## SUPPLIED RECORDS
#####

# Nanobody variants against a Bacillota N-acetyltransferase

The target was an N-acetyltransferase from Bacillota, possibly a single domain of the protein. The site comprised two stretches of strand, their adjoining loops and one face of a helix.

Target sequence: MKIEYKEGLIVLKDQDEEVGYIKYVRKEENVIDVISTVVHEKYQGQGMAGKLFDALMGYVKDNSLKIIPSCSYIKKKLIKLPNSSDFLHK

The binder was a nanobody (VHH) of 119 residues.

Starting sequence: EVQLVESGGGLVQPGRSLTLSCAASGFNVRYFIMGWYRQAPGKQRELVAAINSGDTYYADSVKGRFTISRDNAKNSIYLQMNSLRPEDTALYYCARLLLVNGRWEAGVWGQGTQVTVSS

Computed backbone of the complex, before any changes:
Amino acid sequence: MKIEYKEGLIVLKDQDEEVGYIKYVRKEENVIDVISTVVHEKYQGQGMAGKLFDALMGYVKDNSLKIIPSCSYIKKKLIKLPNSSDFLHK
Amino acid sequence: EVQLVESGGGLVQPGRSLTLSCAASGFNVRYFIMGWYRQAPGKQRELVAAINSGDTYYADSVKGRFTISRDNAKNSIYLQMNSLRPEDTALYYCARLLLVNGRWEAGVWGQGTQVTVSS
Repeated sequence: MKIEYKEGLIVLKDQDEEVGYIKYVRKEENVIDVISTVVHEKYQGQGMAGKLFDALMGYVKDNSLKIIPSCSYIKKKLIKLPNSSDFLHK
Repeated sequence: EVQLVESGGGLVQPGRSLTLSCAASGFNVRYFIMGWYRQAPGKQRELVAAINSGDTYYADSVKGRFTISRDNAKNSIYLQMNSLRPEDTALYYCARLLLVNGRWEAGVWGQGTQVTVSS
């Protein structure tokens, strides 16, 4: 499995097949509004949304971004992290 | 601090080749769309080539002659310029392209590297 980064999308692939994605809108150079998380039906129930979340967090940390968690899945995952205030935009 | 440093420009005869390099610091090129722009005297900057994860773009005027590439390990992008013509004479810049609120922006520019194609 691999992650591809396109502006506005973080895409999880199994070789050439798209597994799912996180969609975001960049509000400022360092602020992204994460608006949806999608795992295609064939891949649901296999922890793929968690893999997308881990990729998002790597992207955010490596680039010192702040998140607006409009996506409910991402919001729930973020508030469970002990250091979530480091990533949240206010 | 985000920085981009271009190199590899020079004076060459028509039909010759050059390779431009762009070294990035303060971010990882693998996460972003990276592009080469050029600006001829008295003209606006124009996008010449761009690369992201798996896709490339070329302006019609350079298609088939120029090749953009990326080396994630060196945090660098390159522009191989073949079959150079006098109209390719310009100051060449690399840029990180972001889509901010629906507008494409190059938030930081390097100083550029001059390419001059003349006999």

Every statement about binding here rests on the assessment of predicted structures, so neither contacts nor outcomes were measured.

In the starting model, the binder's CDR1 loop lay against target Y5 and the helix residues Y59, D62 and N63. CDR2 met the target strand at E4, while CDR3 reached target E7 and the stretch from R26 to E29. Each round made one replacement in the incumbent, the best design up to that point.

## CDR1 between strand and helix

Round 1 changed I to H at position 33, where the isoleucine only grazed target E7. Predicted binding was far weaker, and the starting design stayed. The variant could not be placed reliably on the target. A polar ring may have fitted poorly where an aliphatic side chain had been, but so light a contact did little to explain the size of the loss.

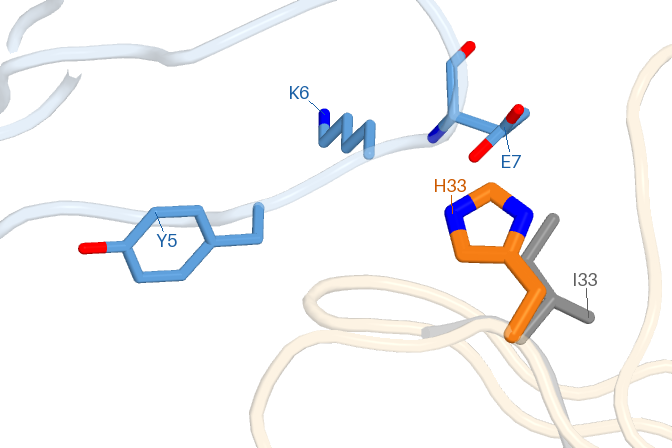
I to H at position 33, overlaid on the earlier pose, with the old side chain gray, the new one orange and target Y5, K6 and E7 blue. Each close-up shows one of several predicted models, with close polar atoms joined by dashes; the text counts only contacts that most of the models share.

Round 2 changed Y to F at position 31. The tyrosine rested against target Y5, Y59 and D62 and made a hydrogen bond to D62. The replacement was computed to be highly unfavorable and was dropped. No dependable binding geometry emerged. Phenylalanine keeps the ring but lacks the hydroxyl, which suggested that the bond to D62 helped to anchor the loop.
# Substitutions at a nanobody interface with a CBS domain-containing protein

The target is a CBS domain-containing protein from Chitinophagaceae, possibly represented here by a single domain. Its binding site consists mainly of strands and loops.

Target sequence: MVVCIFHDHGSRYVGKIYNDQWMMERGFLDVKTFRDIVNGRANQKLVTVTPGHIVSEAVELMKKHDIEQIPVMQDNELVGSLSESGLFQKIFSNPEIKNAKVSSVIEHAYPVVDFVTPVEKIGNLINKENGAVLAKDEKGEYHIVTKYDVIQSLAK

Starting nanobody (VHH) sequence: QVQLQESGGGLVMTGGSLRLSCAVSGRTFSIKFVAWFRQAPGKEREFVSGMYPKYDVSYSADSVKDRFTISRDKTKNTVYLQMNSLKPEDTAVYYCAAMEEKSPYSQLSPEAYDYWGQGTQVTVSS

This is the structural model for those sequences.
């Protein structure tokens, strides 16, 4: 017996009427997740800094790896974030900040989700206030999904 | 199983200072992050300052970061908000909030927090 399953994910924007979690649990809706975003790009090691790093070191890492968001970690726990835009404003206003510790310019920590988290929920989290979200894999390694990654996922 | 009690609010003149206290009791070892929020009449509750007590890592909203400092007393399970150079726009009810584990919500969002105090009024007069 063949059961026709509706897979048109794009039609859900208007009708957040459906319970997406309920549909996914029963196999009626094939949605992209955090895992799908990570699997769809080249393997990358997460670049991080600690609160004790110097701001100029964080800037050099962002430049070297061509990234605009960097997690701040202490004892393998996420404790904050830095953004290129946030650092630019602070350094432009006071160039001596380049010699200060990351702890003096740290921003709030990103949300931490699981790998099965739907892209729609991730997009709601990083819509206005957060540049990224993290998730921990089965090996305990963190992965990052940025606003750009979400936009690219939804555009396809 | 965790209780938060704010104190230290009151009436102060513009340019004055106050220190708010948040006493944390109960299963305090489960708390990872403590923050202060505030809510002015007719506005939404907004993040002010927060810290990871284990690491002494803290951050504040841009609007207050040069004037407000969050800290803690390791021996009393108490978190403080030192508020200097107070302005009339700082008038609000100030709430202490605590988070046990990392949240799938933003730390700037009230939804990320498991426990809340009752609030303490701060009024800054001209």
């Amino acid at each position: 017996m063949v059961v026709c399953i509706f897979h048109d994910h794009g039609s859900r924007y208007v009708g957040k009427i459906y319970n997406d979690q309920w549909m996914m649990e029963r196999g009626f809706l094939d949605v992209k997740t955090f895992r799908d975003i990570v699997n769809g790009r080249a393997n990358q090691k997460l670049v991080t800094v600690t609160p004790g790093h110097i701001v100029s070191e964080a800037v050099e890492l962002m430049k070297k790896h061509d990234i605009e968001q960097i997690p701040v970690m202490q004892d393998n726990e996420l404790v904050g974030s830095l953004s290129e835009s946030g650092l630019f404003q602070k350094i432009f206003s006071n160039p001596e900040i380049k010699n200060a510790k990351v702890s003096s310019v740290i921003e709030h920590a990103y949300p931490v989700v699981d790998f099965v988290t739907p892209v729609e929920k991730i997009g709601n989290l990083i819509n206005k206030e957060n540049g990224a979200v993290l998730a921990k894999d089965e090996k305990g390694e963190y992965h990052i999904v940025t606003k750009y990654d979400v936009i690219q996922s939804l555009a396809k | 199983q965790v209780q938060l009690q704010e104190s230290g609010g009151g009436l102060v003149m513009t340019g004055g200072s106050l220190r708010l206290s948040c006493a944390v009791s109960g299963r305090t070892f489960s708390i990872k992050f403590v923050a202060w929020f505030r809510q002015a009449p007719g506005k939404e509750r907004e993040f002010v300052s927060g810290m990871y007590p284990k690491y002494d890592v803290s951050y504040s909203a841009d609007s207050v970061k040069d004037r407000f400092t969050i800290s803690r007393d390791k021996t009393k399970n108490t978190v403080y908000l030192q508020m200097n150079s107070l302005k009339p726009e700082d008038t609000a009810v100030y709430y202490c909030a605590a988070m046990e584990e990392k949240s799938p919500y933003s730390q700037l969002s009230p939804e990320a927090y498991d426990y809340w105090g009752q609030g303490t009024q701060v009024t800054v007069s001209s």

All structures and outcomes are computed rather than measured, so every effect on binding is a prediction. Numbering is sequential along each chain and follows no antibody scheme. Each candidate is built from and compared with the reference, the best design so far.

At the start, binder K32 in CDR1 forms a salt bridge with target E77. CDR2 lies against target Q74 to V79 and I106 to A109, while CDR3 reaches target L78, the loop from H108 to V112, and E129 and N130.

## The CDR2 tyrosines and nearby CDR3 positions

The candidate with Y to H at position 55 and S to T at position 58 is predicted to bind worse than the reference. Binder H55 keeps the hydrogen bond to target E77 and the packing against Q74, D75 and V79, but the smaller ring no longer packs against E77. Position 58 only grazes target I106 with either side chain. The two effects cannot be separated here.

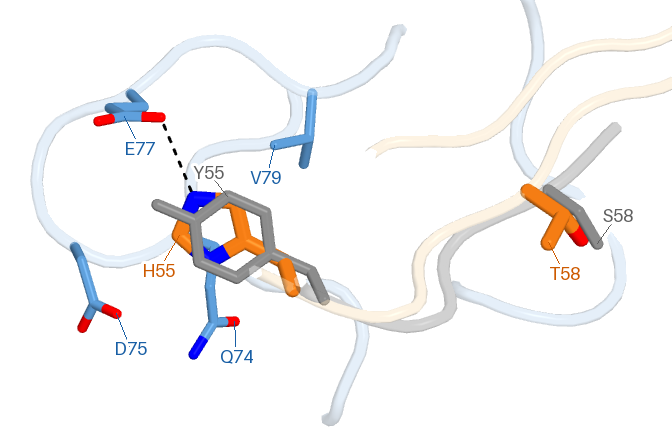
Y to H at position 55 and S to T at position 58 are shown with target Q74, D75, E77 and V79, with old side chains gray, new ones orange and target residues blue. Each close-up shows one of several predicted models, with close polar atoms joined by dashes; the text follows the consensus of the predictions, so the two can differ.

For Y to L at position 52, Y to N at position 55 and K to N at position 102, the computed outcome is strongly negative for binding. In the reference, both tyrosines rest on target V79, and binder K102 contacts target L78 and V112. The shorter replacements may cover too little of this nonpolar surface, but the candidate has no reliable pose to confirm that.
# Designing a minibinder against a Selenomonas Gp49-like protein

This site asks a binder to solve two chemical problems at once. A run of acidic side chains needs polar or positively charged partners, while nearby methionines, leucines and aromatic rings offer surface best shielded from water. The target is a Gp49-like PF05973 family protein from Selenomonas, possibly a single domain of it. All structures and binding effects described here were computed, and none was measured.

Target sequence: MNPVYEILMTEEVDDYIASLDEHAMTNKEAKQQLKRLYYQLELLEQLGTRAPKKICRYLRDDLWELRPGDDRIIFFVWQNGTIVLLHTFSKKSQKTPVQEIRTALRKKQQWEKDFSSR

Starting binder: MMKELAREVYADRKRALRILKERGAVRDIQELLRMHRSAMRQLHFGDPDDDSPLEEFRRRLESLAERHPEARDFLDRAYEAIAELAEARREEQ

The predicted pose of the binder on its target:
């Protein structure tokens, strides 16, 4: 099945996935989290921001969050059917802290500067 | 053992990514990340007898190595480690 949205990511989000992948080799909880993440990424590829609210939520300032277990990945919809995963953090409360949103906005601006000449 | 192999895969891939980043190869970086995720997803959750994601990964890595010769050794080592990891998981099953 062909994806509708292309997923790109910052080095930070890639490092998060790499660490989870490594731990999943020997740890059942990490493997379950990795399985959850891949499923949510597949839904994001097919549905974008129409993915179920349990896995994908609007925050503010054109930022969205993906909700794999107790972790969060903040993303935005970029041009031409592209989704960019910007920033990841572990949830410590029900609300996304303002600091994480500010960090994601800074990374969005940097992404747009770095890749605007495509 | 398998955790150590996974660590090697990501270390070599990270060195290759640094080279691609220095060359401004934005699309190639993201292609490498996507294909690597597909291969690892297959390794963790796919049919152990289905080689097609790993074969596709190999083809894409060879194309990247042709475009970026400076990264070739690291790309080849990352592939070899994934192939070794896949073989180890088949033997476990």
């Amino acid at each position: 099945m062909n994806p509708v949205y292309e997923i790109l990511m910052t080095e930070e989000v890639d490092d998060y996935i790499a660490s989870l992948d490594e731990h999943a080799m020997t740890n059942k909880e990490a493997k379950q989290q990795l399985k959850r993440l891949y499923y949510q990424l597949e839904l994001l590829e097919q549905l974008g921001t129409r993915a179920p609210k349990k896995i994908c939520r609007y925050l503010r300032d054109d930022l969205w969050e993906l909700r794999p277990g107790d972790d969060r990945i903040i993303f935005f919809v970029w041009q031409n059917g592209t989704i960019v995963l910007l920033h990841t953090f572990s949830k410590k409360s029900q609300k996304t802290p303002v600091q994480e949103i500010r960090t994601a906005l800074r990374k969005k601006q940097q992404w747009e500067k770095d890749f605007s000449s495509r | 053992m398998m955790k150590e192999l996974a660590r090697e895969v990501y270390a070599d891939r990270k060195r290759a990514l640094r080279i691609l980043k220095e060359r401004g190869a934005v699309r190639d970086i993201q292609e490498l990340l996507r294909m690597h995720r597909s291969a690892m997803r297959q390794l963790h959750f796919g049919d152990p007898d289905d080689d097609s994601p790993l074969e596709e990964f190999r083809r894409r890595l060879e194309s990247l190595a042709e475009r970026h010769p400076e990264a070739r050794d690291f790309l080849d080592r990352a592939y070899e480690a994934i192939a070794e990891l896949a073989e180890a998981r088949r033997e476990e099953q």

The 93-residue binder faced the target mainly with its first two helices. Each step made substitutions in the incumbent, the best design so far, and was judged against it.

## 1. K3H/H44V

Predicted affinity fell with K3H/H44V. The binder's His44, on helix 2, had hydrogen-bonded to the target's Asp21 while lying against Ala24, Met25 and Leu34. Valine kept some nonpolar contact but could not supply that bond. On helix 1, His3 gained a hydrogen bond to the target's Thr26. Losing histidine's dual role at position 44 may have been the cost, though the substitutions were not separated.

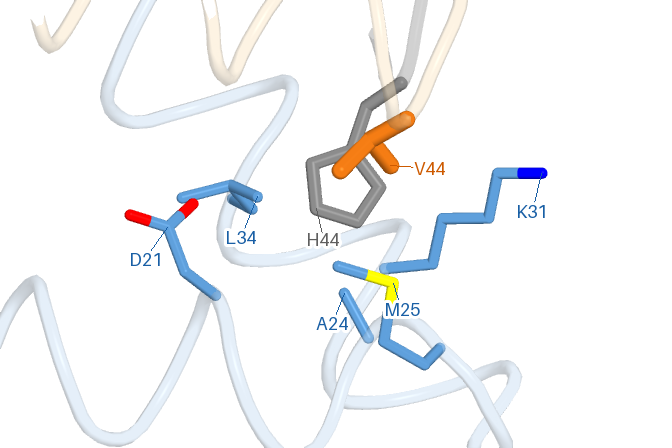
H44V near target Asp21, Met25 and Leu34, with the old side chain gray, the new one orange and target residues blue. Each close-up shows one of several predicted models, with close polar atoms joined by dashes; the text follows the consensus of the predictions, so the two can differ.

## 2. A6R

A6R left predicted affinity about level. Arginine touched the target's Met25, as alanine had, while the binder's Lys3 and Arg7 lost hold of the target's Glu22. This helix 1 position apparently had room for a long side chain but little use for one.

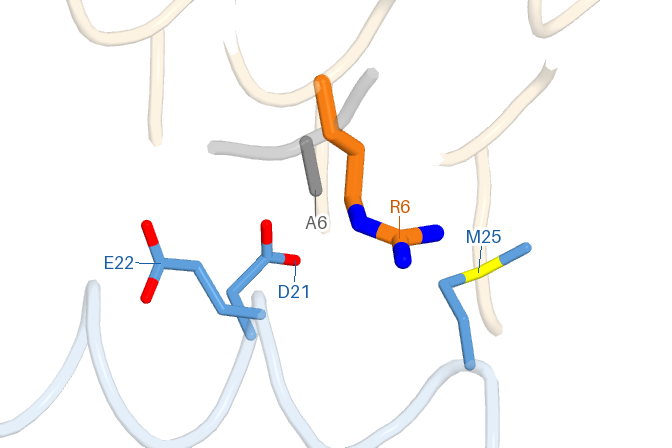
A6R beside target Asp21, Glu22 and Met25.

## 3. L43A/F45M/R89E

#####

## WORK REQUIRED
Beginning with the line that contains "A6R beside target Asp21, Glu22 and Met25.", set down every line through the end of the data without change.

## RESPONSE TO THIS TASK
A6R beside target Asp21, Glu22 and Met25.

## 3. L43A/F45M/R89E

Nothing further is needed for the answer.